_Task_. For the data below, give again exactly the lines from the one containing "acid at each" through the one containing "Q: Binder Asp50, in", both ends included, and no others.

++++++

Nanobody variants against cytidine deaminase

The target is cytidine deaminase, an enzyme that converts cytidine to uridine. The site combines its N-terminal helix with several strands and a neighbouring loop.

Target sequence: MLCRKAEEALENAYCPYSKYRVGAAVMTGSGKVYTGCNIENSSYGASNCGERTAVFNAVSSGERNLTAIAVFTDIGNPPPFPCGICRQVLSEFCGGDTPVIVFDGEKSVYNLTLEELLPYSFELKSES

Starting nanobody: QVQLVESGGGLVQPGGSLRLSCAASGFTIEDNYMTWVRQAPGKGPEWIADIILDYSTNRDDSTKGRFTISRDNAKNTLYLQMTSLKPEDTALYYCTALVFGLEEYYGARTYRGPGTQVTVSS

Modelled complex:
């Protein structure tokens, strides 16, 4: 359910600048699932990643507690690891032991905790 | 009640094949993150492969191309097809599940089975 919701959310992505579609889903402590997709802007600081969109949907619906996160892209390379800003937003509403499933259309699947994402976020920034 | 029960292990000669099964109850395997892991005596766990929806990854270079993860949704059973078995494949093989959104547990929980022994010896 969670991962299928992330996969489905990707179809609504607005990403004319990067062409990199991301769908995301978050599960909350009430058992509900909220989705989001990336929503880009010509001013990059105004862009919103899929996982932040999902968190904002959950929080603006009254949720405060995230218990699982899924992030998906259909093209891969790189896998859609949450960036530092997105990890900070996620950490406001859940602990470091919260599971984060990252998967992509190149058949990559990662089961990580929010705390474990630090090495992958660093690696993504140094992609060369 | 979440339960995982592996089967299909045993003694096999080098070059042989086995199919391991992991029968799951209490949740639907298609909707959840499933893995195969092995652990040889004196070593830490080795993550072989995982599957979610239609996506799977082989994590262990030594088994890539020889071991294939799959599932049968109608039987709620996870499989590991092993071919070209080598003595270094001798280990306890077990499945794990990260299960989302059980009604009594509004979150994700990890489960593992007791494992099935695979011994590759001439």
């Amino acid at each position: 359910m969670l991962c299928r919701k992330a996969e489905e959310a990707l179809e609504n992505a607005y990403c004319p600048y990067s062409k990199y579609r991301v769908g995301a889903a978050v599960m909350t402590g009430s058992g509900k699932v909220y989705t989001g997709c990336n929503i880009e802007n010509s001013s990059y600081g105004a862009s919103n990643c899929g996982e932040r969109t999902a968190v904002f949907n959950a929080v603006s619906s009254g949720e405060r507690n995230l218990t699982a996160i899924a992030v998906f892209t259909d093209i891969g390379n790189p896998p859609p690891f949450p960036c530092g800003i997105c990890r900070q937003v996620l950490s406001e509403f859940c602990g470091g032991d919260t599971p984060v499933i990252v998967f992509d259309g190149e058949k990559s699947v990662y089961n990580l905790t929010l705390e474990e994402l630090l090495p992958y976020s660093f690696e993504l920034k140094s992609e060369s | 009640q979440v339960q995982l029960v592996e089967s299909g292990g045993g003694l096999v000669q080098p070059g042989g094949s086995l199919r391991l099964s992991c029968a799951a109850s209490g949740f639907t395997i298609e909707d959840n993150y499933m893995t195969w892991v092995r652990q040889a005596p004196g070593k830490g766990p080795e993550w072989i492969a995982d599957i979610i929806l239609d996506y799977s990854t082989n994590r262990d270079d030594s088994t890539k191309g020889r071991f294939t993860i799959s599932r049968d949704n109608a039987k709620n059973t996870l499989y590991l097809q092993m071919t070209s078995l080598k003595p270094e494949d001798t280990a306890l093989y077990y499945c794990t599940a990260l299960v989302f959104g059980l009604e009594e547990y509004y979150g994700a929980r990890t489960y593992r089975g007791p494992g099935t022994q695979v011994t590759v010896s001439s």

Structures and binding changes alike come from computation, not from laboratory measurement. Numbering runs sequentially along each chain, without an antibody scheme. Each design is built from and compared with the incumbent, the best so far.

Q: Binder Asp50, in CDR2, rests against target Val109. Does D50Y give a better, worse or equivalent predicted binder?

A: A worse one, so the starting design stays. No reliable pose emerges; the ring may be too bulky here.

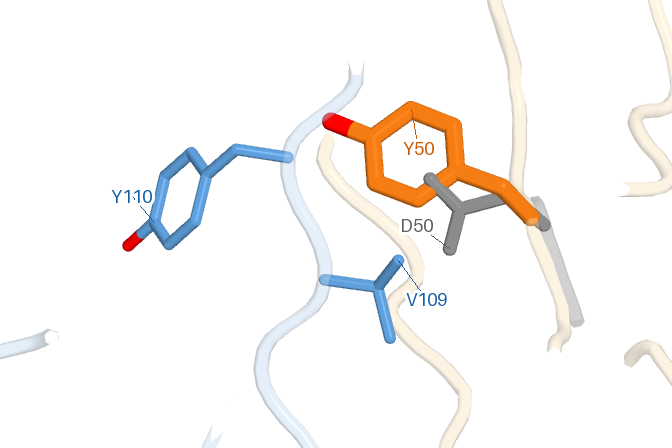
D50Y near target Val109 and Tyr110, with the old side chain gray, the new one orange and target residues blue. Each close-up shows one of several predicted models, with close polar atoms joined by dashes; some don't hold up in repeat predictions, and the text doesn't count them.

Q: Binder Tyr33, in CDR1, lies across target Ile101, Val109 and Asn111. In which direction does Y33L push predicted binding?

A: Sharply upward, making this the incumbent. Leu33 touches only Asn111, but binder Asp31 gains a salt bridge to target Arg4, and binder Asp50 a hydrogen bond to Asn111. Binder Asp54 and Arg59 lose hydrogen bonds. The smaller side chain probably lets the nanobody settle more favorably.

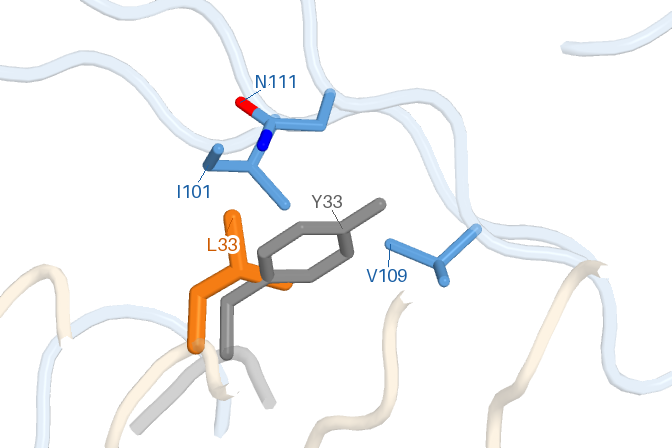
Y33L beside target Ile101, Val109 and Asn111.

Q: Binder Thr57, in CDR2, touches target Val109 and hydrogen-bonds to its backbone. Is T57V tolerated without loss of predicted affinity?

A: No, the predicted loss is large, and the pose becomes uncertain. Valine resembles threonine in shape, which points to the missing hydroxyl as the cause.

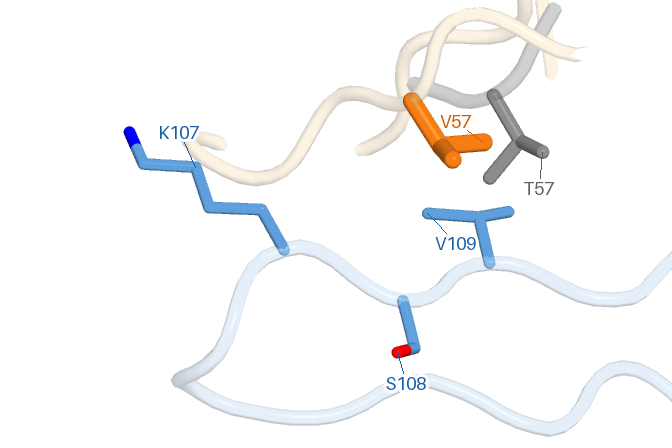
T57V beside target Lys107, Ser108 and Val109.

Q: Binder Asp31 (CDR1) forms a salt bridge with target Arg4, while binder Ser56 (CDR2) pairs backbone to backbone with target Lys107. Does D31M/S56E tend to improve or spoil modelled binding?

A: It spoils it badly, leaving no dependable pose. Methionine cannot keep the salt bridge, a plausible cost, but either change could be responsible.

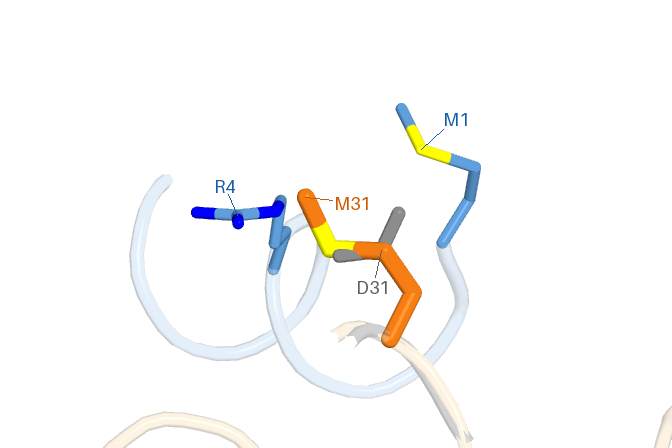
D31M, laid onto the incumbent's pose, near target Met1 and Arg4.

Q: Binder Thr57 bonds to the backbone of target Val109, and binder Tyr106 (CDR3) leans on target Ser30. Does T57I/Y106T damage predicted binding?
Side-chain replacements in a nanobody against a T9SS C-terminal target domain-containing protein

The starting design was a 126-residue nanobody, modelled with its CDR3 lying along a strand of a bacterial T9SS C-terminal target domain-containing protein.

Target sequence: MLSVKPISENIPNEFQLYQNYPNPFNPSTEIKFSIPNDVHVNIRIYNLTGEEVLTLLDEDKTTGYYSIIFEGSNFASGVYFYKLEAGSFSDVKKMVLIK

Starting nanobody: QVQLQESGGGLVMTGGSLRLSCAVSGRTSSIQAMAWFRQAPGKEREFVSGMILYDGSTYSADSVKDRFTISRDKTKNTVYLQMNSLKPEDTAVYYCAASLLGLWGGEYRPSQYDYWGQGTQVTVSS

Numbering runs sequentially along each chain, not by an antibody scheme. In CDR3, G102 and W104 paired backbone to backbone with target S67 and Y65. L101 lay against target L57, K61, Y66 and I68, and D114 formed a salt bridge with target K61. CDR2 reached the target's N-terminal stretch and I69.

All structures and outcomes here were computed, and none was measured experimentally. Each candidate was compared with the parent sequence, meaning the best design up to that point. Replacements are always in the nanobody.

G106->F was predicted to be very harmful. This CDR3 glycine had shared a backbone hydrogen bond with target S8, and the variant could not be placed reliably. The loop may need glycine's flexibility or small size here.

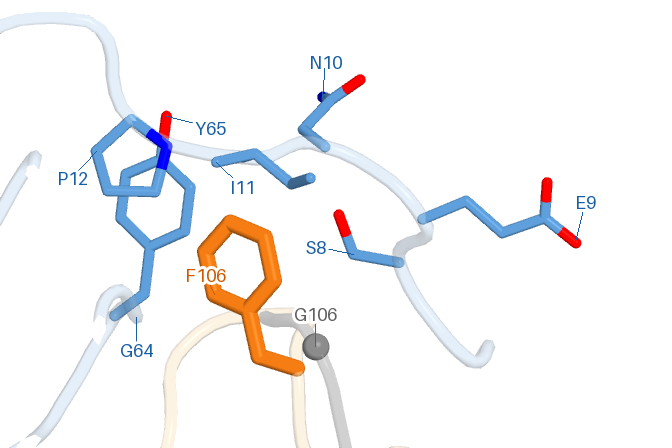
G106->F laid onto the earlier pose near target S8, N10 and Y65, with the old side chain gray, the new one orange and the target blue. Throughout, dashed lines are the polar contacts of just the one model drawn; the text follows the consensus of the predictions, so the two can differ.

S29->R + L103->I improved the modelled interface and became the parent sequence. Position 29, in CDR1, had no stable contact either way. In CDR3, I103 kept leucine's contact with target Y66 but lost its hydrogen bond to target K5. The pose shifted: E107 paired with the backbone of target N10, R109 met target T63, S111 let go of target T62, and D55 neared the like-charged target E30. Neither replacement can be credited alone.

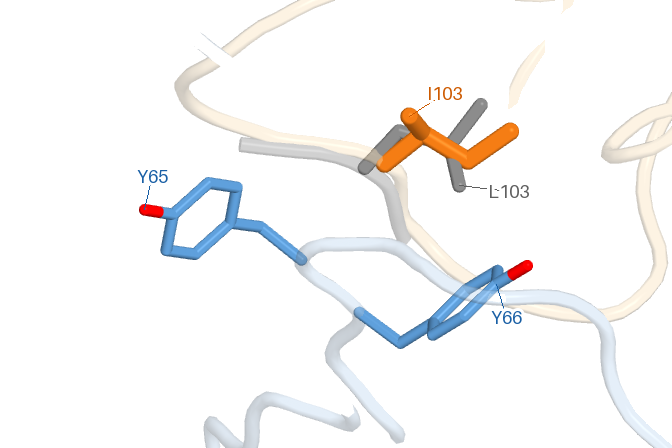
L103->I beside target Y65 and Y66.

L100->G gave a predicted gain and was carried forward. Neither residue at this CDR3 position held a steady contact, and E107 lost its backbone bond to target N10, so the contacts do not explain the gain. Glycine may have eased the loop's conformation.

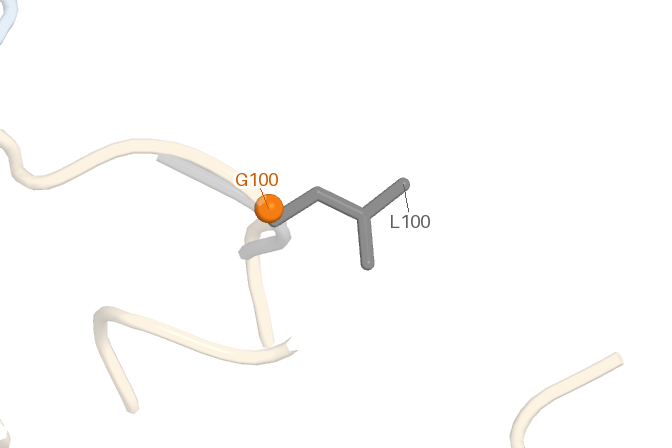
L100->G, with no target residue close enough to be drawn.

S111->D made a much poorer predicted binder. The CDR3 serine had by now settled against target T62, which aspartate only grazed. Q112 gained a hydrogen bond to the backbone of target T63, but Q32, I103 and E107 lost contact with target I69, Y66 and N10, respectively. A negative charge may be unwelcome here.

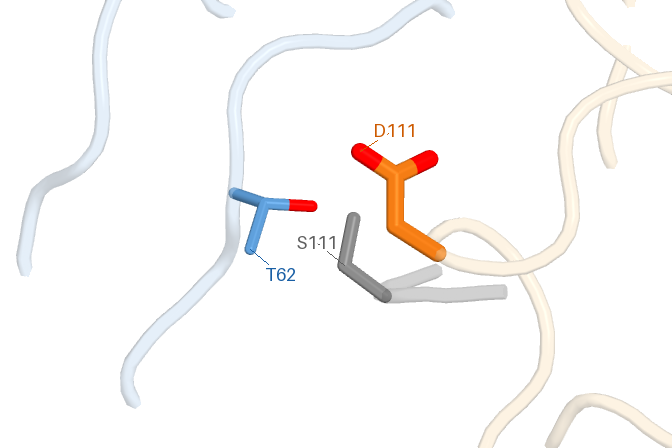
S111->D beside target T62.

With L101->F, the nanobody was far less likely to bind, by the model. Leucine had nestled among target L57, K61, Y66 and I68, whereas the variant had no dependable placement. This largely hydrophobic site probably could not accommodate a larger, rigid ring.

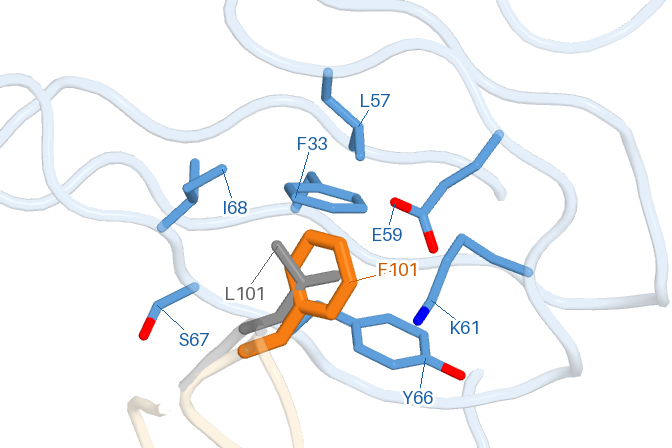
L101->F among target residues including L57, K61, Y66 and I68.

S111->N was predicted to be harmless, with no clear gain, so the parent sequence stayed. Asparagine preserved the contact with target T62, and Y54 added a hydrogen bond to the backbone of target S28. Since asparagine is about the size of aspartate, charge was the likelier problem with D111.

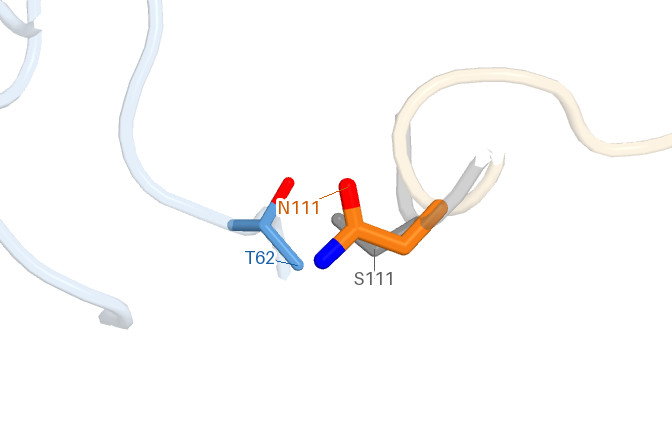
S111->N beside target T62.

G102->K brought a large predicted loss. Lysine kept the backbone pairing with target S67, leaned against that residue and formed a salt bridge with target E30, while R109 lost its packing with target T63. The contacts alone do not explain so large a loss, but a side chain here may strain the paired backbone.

++++++

_Solution for this problem_.
């Amino acid at each position: 359910m969670l991962c299928r919701k992330a996969e489905e959310a990707l179809e609504n992505a607005y990403c004319p600048y990067s062409k990199y579609r991301v769908g995301a889903a978050v599960m909350t402590g009430s058992g509900k699932v909220y989705t989001g997709c990336n929503i880009e802007n010509s001013s990059y600081g105004a862009s919103n990643c899929g996982e932040r969109t999902a968190v904002f949907n959950a929080v603006s619906s009254g949720e405060r507690n995230l218990t699982a996160i899924a992030v998906f892209t259909d093209i891969g390379n790189p896998p859609p690891f949450p960036c530092g800003i997105c990890r900070q937003v996620l950490s406001e509403f859940c602990g470091g032991d919260t599971p984060v499933i990252v998967f992509d259309g190149e058949k990559s699947v990662y089961n990580l905790t929010l705390e474990e994402l630090l090495p992958y976020s660093f690696e993504l920034k140094s992609e060369s | 009640q979440v339960q995982l029960v592996e089967s299909g292990g045993g003694l096999v000669q080098p070059g042989g094949s086995l199919r391991l099964s992991c029968a799951a109850s209490g949740f639907t395997i298609e909707d959840n993150y499933m893995t195969w892991v092995r652990q040889a005596p004196g070593k830490g766990p080795e993550w072989i492969a995982d599957i979610i929806l239609d996506y799977s990854t082989n994590r262990d270079d030594s088994t890539k191309g020889r071991f294939t993860i799959s599932r049968d949704n109608a039987k709620n059973t996870l499989y590991l097809q092993m071919t070209s078995l080598k003595p270094e494949d001798t280990a306890l093989y077990y499945c794990t599940a990260l299960v989302f959104g059980l009604e009594e547990y509004y979150g994700a929980r990890t489960y593992r089975g007791p494992g099935t022994q695979v011994t590759v010896s001439s």

Structures and binding changes alike come from computation, not from laboratory measurement. Numbering runs sequentially along each chain, without an antibody scheme. Each design is built from and compared with the incumbent, the best so far.

Q: Binder Asp50, in CDR2, rests against target Val109. Does D50Y give a better, worse or equivalent predicted binder?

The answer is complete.